Hurt more yesterday, like my whole body and it's probably also got to do with this crazy wind. I'm on the southern edge of the Nor Cal wave of weather, so not much water or snow, lots of wind for the last 48 hours. That;s part if why I've kept it quiet, to just stay inside and listen to it whipe and roll over the mtns and valleys...
I;m totally avoiding my 3 chapters of text and an 1 1/2 hr movie about end of life care, hospitals and hospice etc...
Both my parents dies in 2022 & 2023 and it's still very raw. We made the decision with mom conscious enough to know what was going on when we said no to a feeding tube and just make her comfortable. She was "locked in" and she did NOT want that pretend life in a bed... no way. It took her 11 days to let go, she was still in and out of coonsciousness because they didnt wanna give her "too much" but she has to suffer through her organs giving out and not having food or anything but a dropper full of some drugs etc... it was horrific.
He stroke was catastrophic, total parallization on the rt side,no ability to speak. Right then, they culd have given her a cocktail and we could have said good bye and given her that doignity...instead it was drawn out and the nurses were the only ones there by the end...and I feel guilty for not being able to sit that vigil either...
Anyway, who needs therapy when we are taking upper division religion and anthropilogy? yikes.
Think. Again.
(21,221 posts)(Best thing I've done for myself lately is quit caffeine. It was actually physically painful, but I'm very glad I'm past that and feeling MUCH more balanced now.)
FirstLight
(14,484 posts)I know coffee is my comfort rn and I always stop by a certain time and drink water for the rest of the day.
I'm also just coming down from all my personal trauma since October, then I had a little space and them my son & gf and baby are here for 2 months, and it's ONLY been three days of freedom to try and feel normal and find my groove.

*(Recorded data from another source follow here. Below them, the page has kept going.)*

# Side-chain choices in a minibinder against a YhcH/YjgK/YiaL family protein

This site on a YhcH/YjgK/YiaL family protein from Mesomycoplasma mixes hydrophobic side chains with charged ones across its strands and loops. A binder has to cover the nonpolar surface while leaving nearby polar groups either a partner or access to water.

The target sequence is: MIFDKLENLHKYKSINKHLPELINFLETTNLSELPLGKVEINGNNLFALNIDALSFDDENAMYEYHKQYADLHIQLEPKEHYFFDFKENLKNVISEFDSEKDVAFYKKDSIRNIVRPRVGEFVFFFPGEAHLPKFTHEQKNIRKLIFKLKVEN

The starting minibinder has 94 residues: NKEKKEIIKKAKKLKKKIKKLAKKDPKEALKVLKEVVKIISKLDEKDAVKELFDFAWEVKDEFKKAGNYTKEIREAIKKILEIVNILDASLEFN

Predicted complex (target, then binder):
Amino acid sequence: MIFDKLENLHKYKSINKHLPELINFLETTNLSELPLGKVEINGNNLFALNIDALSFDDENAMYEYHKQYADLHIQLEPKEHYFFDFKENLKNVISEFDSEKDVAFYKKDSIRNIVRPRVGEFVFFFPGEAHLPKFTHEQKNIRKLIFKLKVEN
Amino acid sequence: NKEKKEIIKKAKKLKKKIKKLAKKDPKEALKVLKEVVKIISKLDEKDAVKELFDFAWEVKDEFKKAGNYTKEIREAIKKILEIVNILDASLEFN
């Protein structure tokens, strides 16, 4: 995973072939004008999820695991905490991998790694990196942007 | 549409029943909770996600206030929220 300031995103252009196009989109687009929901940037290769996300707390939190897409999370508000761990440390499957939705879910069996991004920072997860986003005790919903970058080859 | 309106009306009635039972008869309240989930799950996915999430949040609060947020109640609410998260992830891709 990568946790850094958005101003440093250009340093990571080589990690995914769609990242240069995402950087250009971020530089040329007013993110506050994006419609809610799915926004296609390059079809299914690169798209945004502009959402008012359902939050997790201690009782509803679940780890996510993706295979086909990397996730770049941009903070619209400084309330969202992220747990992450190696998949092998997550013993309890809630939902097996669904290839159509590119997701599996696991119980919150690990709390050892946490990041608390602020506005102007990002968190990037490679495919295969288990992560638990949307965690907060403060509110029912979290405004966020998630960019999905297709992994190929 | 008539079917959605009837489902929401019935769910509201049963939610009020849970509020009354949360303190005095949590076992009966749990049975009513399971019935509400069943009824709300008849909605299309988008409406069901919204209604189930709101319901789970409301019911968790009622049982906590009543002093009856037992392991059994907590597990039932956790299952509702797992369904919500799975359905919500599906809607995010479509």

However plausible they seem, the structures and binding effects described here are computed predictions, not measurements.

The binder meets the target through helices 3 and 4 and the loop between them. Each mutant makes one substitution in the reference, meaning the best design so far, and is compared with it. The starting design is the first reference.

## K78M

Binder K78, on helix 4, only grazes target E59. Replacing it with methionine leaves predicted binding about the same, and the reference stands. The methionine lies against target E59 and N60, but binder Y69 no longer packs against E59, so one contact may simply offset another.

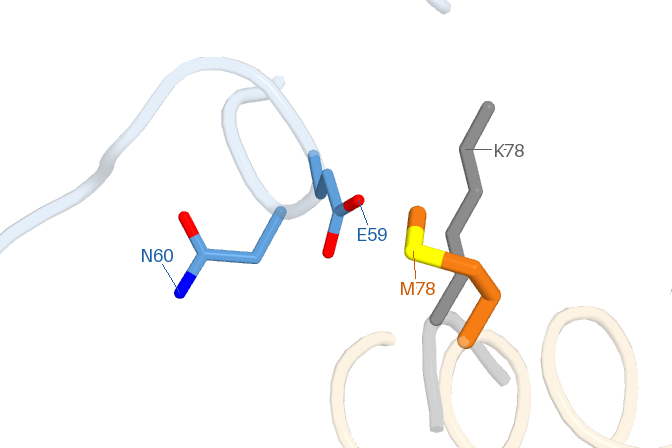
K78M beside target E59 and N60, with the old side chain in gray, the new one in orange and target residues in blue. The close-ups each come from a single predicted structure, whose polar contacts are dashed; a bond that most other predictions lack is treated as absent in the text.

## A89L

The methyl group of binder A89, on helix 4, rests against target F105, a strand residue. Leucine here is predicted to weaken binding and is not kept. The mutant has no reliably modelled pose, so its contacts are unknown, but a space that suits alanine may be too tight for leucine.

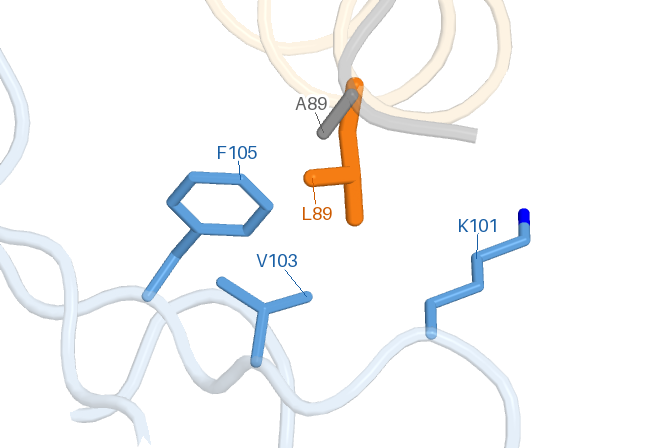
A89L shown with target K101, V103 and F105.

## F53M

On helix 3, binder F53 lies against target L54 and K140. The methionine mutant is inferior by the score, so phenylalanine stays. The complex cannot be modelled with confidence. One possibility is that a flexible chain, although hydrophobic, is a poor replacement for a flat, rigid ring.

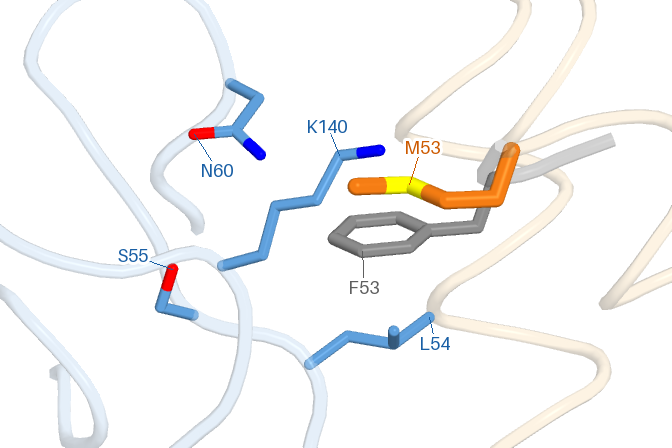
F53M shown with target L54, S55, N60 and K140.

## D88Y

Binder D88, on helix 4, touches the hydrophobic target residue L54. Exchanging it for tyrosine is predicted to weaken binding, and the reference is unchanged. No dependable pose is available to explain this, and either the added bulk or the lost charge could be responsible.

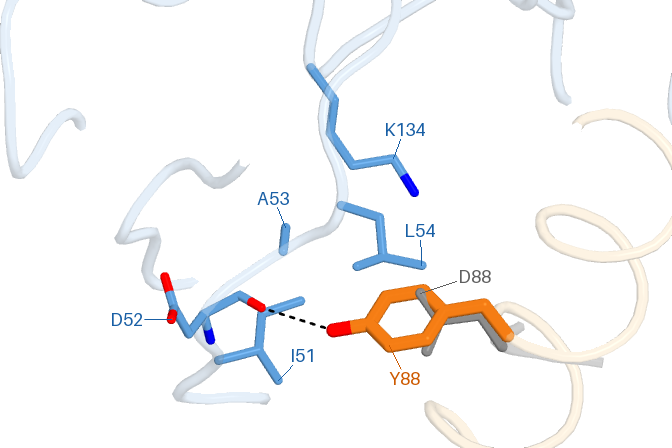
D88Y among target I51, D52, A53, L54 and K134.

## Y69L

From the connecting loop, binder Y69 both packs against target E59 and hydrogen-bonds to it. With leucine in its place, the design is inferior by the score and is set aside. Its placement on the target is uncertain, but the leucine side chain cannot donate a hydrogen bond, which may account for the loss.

I literally could not go to sleep last night, and the doomscrolling has got to stop ...
multigraincracker
(34,713 posts)I was stuck in a funk a few weeks ago to. Also suffer from ADHD and anxiety.
Sat down and tried to come up with 5 things that were great in my life. First two came easy and then I was stuck. Finally made it to 5. After that more and more came to me.

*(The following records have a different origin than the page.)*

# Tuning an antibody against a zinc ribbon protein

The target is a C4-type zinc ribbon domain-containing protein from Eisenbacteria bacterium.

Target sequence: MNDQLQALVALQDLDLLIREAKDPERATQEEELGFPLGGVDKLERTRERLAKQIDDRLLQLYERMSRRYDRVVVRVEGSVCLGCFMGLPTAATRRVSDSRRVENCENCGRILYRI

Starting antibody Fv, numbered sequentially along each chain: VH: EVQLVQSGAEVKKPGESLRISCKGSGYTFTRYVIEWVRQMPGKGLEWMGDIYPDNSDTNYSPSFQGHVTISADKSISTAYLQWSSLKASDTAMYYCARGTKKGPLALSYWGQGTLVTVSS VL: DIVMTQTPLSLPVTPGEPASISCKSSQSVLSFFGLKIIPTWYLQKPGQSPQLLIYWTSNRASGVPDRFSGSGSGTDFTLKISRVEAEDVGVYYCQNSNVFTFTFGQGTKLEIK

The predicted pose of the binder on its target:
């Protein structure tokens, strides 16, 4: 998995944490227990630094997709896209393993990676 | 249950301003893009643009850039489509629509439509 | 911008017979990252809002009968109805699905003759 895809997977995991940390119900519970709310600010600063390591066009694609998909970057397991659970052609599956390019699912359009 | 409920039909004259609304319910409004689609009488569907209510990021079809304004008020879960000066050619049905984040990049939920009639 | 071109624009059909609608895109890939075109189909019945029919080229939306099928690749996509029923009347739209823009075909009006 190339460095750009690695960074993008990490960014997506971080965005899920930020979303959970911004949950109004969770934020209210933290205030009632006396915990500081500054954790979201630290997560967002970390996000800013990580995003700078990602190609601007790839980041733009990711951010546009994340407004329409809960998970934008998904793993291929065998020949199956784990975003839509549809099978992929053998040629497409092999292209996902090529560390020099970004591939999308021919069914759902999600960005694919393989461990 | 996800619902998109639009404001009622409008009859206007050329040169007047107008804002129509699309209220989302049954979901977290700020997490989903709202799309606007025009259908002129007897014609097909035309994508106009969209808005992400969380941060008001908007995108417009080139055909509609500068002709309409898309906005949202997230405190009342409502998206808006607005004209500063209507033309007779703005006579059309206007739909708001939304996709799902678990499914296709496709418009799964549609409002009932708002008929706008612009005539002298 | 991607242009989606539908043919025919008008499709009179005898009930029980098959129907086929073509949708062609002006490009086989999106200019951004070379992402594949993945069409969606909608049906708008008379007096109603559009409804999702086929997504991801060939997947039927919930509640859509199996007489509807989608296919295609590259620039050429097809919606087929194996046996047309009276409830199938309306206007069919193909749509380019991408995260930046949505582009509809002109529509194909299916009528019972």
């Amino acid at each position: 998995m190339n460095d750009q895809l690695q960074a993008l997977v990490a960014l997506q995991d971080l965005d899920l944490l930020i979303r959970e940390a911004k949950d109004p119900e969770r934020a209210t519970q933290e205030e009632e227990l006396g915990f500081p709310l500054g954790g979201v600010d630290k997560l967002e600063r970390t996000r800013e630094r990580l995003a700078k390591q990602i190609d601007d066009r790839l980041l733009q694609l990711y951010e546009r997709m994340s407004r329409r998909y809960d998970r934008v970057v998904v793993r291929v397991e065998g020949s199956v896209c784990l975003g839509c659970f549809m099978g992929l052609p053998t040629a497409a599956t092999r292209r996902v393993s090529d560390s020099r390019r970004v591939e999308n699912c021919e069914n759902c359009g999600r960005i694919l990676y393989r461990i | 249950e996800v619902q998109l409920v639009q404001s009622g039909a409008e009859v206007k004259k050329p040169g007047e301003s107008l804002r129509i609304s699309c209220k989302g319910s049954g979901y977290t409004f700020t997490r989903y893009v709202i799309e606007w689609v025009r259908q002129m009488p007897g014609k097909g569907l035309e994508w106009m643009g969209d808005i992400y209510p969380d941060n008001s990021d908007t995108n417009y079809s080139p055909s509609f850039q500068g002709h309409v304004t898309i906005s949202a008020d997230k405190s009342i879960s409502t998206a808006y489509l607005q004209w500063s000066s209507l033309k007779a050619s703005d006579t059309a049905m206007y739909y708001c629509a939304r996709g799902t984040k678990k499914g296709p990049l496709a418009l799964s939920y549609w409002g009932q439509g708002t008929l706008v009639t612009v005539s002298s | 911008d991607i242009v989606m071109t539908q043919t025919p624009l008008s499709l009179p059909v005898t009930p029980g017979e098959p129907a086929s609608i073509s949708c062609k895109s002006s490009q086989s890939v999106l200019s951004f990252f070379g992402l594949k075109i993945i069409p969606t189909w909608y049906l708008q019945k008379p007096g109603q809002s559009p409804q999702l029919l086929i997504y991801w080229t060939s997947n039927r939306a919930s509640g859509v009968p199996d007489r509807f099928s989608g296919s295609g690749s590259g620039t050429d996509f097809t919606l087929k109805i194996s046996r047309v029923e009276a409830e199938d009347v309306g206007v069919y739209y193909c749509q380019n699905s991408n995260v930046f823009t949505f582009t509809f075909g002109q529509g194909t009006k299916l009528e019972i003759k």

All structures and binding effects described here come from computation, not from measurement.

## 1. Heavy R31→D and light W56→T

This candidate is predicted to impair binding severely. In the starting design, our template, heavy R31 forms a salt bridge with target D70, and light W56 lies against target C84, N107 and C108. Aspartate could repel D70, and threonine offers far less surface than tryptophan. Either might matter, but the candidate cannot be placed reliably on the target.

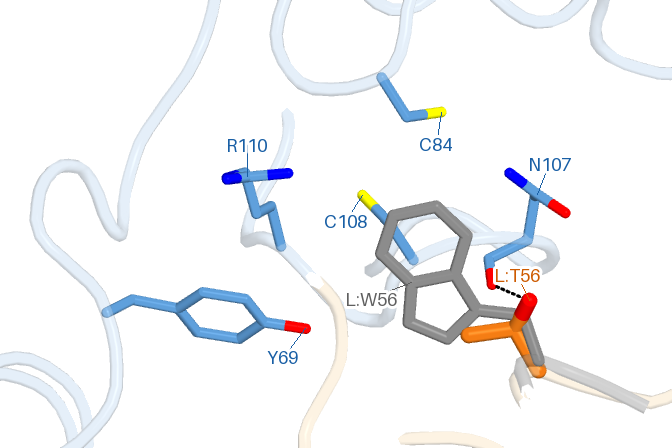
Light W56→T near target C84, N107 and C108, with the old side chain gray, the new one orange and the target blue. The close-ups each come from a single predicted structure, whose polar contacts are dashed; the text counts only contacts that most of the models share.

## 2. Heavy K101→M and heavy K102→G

Looked at my list and found myself coming out of it.
Free to give it a try and good luck.
FirstLight
(14,484 posts)and it's hard to look at it so clinically. The book also talks about the insurance companies being the ones who make Dr's round a diagnosis up or down to six months or less or more than a year...
I am texting with my daughter who went through her nana's departure as well with me and we were both devastated. It's a chance for us to talk about how we would have asked for more support if we knew there was any. etc etc
I can look aorund my living room and see pieces of my family all around me and my home is safe and warm from the storm and I thank my Parents for making sure I have this place!